= Giovanni Malipiero =

Italian opera singer

Giovanni Malipiero (photo with dedication)

Giovanni Malipiero (20 April 1906 - 10 April 1970) was an operatic tenor who enjoyed a prominent career on stage and on radio in his native Italy during the 1930s and 1940s.

==Career and recorded legacy==
Malipiero was born in Padua, Italy, where he also studied singing. Lonigo, near Vicenza, was the scene of his professional debut in 1930, as the Duke of Mantua in Verdi's Rigoletto. The following year he sang the same role at the Teatro Ponchielli in Cremona. This performance marked the true start of his career as a leading artist.

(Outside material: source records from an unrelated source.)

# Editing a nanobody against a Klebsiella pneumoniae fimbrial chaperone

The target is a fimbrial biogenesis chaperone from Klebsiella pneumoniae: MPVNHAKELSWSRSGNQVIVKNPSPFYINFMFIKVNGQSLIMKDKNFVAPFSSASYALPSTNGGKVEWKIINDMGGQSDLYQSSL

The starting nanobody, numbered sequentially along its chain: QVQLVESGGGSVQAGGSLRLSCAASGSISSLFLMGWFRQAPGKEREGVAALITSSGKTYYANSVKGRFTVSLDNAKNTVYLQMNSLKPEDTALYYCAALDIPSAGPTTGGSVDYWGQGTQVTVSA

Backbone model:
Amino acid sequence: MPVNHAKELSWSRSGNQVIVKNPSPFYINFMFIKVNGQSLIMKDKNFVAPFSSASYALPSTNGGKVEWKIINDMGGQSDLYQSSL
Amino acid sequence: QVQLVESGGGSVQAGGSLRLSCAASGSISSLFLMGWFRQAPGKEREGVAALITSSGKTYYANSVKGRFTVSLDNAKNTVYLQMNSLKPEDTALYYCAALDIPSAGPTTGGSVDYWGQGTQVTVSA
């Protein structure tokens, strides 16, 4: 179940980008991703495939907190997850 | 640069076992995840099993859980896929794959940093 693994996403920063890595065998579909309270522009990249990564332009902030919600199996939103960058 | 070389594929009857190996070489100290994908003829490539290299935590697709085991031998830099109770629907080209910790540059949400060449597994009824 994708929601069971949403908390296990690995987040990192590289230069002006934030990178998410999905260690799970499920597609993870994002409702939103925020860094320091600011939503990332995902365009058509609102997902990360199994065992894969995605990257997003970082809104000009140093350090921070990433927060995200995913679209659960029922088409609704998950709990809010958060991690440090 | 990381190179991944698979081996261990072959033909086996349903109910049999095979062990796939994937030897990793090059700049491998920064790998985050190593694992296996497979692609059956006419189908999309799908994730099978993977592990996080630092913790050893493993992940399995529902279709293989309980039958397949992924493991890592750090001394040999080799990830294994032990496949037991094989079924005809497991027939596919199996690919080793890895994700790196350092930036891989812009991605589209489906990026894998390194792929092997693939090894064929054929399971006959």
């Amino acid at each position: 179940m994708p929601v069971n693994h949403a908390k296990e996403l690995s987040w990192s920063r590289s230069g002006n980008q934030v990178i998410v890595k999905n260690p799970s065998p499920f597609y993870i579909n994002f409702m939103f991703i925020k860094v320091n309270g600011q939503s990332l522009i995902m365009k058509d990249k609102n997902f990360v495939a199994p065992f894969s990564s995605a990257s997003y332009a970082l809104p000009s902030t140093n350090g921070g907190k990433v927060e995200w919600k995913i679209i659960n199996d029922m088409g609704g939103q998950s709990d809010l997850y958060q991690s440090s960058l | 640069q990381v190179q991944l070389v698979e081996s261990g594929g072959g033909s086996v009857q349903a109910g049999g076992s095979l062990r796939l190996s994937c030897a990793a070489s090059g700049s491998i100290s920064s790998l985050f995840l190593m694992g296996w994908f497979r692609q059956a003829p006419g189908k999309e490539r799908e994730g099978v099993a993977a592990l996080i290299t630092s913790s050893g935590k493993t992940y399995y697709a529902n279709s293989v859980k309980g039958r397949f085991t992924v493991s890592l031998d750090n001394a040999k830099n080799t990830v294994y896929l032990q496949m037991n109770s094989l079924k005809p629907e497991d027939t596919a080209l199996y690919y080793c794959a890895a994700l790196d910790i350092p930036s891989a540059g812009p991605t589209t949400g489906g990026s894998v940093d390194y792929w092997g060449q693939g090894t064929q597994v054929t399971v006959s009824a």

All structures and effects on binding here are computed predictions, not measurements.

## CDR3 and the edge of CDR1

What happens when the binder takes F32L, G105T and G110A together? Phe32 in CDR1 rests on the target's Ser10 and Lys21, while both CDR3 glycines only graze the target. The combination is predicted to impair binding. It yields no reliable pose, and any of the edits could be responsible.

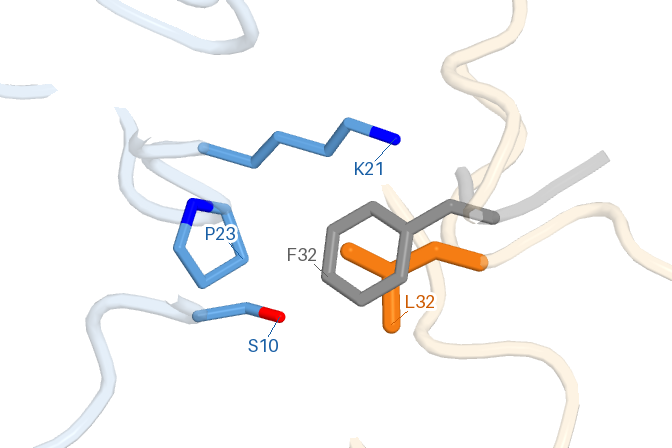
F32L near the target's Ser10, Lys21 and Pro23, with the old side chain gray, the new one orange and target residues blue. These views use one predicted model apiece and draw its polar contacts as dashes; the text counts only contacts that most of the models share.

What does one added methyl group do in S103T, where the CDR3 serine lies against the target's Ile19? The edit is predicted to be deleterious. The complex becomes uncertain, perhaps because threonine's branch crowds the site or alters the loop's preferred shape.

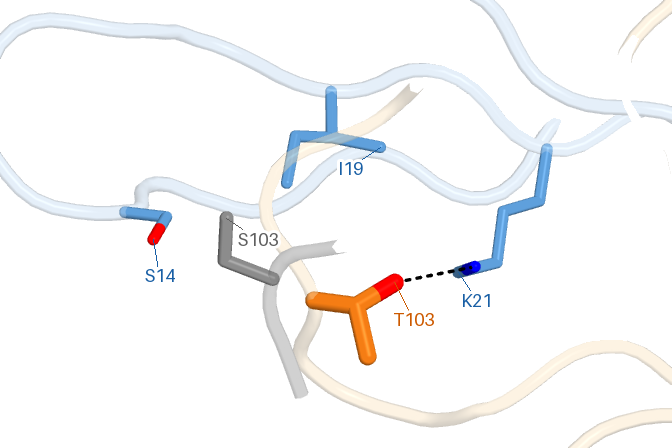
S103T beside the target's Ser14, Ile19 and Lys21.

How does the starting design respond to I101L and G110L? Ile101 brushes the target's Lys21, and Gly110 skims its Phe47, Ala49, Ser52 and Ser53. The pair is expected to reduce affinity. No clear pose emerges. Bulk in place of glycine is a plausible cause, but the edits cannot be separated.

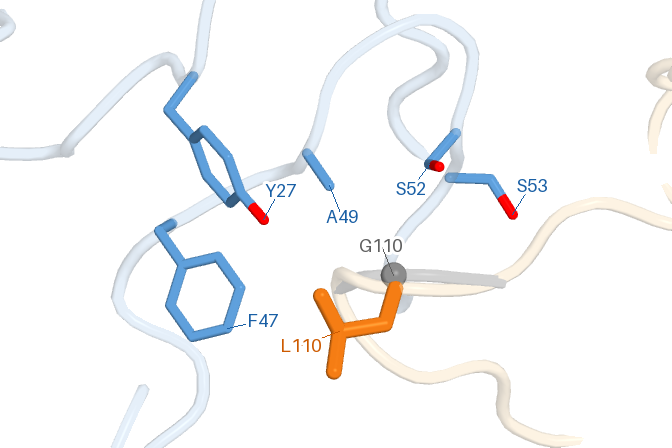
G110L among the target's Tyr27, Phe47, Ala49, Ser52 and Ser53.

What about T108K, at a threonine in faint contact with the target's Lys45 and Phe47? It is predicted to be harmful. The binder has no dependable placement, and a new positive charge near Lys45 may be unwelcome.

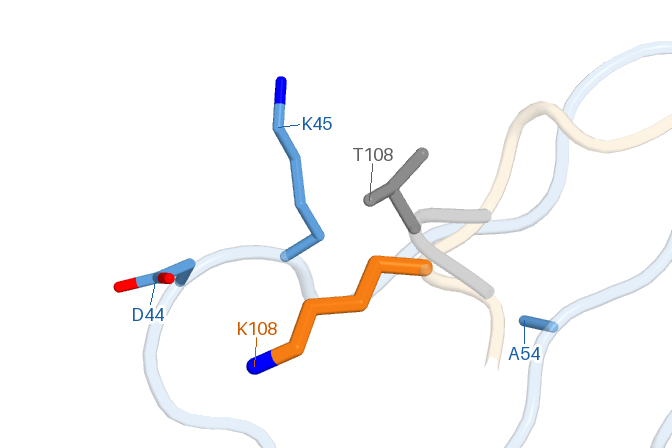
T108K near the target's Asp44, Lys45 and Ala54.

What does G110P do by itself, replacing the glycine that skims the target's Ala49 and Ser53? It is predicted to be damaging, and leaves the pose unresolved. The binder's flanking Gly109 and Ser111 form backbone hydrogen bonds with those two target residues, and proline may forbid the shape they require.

The fine quality of Malipiero's lyric voice soon attracted the attention of impresarios, and he was invited to sing at principal venues throughout Italy, including the Teatro Costanzi in Rome, La Fenice in Venice and the Verona Arena. Other major Italian cities that heard him sing were Naples, Parma, Turin and Genoa, and he travelled also to Monaco.

In 1937, he made the first of what would prove to be many appearances at Italy's foremost opera house, the Teatro alla Scala in Milan, as Ramiro in Rossini's La cenerentola. Nine years later, following World War II, he took part in an historic concert held to mark the re-opening of La Scala, performing under the baton of Arturo Toscanini.

Much admired in parts written by the bel canto composers Rossini, Donizetti and Bellini, Malipiero was also acclaimed for his performances in Verdi's La traviata, Falstaff and Rigoletto. Other Italian operas in which he sang with considerable successes included Puccini's La bohème, Manon Lescaut and Gianni Schicchi, and Boito's Mefistofele. He did not ignore French music, either. During the 1930s and 1940s he appeared, for instance, in Offenbach's Les Contes d'Hoffmann, Gounod's Faust, and Massenet's Werther and Le jongleur de Notre-Dame.

The political turmoil of the late 1930s, culminating in the outbreak of the six-year-long Second World War, restricted Malipiero's opportunities to establish an international career. He was said to have disliked overseas travel, too, although he did accept engagements to sing in South America. His schedule of performances wound down in the 1950s and he began to assume character parts from the middle of that decade onwards. He retired in 1962 after a final appearance at the Teatro San Carlo, Naples.

Malipiero possessed a clear, bright, well-trained voice with a slightly husky timbre. Italian music critics and audiences of the 1930-1960 period praised his singing style, regarding it as belonging to the elegant 'old school' of pre-verismo vocalism.

He can be heard as Edgardo in a complete recording of Donizetti's Lucia di Lammermoor, with the coloratura soprano Lina Pagliughi in the title role and Ugo Tansini conducting, that was made by Cetra Records at the height of the tenor's powers in 1939. This performance was remastered in 2001 and released on CD by Naxos Records. In 2009, the Preiser label issued a CD devoted to Malipiero. It contains a selection of arias, ranging in compositional date from the bel canto era through to the verismo period, that he recorded in Italy between 1937 and 1941.

Malipiero died 10 days short of his 64th birthday, in Padua.

==Sources==

- Grove Music Online, J.B. Steane, Oxford University Press, April 2008.